Pictures by: Rick Jacquot

It had been a few years since I had visited the island. R.J. had died in 2012 and I just didn't have the desire to visit. I had been in Green Cove Springs, Florida working on removing artifacts from the famous treasure ship, Arctic Discoverer. It was hot in August, even hotter in the bowels of that ship, around 120 degrees every day. I lost over 25 pounds in 3 weeks working and sweating. I had been working at a week on, week off pace in Florida. I would go down, fill the truck and trailer with ship parts and return to NC to unload, regroup and head back a week later. On a return trip, I decided to stop and spend a day at Cumberland. It was my first visit since 2008, and my first time visiting the island alone.

I didn't make any reservations as the lady at the Park Service said I didn't need any, I thought that was odd since the ferry is usually full. I arrived early the next morning to board the Cumberland Queen II, I was surprised to see that I was one of only four or five people on the boat that day. The captain said it was supposed to be hot and that had deterred a lot of people. I had no idea it was to get to 115 degrees that day! I got off the boat at Sea Camp dock as they were working on the Dungeness Dock and would not stop there. I wanted to rent a bicycle anyway so Sea Camp was the spot.

The fine looking "Cumberland Queen II" on her way back to St. Marys. Also a shot of Sea Camp Dock.

I stopped in the museum at Sea Camp to see the artifacts. I especially liked the old Spanish helmet found on the island.

Hearing the hot weather that was planned for the day, I decided to head out to the beach as soon as I got there. I rode my rented bike and began my sightseeing tour of the south end of the island. Here is where I encountered many birds, this one is now part of an ever changing landscape.

Being a collector of skulls and bones, I am always intrigued with dead stuff, like this horse shoe crab and loggerhead turtle.

Life on the dunes must be fun. I can imagine the pirates that walked these shores, drinking their rum while workers careened the bottoms of the worm eaten ship hulls. I would love to take a metal detector out there, but almost got arrested for that about 10 years earlier!

These two pictures were almost the last two I ever took! By the time I left the beach, the temperature was already well over 100 degrees. I decided to bike to the south inland area and check out the dredge piles and look for a few fossils. I found an old overgrown pile and began screening through the material. I was at it maybe an hour when my vision got blurry. I stood up and my head was spinning. I went to get water out of my bag and in the process knocked over the bike and dumped everything. I realized I was on the verge of a heat stroke.
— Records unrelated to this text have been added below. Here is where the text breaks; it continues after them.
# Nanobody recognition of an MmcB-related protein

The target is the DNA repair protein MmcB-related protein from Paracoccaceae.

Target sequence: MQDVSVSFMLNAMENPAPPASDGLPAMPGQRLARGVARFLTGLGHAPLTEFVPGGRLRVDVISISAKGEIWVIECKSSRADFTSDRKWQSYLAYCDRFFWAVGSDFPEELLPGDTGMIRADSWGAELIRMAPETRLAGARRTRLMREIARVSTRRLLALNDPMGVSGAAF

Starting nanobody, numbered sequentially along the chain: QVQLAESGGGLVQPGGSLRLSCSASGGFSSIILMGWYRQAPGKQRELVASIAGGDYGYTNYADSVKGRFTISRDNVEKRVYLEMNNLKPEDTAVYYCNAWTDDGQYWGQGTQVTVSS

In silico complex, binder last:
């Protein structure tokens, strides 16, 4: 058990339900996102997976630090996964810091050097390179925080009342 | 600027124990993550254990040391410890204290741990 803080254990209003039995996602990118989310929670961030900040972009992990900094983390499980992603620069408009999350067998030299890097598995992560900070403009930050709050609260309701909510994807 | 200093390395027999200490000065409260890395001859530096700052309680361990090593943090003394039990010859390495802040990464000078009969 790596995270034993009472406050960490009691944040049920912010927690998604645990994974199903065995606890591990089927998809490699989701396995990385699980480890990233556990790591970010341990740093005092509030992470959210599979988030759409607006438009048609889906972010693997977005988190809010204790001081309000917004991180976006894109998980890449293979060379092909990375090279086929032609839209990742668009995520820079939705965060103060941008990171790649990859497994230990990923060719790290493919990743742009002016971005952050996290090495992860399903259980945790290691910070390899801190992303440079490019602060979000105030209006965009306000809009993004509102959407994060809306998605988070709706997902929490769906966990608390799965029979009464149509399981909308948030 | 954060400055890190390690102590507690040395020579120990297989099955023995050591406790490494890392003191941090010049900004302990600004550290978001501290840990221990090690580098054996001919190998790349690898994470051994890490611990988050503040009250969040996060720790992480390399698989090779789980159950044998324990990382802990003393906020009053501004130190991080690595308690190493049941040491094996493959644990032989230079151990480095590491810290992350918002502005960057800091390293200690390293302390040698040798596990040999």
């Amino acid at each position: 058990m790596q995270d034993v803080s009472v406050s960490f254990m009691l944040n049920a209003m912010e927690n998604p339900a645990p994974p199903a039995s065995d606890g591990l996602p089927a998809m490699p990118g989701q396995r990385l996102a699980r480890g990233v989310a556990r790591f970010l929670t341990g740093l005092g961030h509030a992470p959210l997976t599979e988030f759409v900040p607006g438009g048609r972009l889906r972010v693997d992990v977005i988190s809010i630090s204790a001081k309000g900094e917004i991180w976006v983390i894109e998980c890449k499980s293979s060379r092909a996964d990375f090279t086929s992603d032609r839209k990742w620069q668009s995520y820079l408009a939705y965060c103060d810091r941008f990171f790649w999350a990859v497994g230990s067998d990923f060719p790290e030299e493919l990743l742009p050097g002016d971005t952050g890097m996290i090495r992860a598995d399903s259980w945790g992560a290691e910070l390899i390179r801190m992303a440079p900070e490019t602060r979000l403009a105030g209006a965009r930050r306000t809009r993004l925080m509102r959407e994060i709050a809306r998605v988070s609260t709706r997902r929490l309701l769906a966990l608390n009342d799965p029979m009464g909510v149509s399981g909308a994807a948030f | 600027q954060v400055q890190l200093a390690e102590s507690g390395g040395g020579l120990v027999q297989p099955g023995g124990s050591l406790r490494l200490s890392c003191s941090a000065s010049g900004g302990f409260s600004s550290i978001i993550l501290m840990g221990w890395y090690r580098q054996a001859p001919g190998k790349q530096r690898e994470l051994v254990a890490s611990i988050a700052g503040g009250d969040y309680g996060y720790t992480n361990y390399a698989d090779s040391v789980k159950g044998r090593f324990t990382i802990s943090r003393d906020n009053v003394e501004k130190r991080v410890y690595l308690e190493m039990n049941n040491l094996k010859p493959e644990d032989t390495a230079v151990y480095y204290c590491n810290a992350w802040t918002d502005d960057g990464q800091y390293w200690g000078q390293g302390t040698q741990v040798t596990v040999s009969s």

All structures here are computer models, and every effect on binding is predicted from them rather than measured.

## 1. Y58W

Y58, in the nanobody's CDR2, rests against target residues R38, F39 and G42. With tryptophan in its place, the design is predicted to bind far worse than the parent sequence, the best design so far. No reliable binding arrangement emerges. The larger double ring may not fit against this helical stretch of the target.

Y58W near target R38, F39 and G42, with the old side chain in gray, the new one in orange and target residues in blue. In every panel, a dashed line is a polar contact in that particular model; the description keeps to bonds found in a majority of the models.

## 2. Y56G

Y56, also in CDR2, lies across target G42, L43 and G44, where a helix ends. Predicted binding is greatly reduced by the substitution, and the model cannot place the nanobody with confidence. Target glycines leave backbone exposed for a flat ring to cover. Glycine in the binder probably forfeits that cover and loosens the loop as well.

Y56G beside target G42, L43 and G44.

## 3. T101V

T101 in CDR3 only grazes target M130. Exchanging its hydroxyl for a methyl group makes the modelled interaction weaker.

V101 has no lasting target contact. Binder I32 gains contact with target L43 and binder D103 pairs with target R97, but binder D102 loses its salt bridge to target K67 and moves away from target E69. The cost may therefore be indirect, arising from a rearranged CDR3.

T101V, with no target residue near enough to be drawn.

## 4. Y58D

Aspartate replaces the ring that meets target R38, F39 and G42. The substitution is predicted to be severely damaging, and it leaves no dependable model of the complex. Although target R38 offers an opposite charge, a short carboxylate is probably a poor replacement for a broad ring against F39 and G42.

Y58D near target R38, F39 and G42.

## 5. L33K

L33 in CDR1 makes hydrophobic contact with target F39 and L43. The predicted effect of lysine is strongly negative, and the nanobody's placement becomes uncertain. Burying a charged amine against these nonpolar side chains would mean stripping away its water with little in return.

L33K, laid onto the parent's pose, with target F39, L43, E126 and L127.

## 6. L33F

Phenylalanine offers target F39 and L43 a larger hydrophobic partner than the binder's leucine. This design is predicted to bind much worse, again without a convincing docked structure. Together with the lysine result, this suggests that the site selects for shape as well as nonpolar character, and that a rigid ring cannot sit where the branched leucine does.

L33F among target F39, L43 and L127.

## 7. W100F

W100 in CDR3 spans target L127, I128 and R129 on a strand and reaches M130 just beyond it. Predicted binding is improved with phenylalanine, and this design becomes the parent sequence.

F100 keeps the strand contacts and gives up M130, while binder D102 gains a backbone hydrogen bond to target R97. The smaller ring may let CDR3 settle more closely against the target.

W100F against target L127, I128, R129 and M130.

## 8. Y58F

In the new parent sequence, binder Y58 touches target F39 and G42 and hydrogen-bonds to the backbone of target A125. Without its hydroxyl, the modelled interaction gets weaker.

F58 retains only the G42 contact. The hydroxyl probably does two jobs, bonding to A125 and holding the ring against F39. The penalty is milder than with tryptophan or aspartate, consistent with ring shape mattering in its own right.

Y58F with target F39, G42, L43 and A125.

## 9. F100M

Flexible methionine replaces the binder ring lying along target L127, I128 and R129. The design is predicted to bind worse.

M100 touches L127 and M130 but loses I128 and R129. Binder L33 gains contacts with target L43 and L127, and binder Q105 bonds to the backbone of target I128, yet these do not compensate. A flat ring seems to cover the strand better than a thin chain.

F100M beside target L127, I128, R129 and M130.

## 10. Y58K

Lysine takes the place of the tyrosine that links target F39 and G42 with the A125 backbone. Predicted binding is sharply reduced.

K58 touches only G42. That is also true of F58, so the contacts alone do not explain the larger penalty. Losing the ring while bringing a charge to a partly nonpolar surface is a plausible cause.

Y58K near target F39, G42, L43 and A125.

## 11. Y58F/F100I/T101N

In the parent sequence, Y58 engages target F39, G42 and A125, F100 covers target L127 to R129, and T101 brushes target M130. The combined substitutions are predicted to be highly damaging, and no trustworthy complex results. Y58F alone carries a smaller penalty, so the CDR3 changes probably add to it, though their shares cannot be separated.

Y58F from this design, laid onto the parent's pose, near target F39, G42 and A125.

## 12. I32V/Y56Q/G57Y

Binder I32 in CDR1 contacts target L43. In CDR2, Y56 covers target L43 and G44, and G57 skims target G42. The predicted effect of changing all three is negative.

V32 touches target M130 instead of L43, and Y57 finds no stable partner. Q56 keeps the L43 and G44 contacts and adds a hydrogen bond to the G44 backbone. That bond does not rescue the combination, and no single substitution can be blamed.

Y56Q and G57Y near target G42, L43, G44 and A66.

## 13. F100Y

I quickly drank the last of my water and loaded my stuff and headed for the shade of the forest. I got there to find little relief from the heat. I made my way to a rest room building near the Dungeness Mansion and loaded up on water and stayed there until I cooled down. I realized that at 51, I couldn't take the intense heat like I used too.

The rest of the day was spent near the Sea Camp dock waiting for the return trip to St. Marys. I spent my time taking pics of interesting ships and boats.

Back in St. Marys, I bid farewell to the island and that great town once again. As I write this, it is winter of 2017. My goal this summer or fall is to finally get my boat out and down to the island. To finally fulfill the dream that me and R.J. had back in the 1990s. If I am lucky enough to get it done, you will read about it here.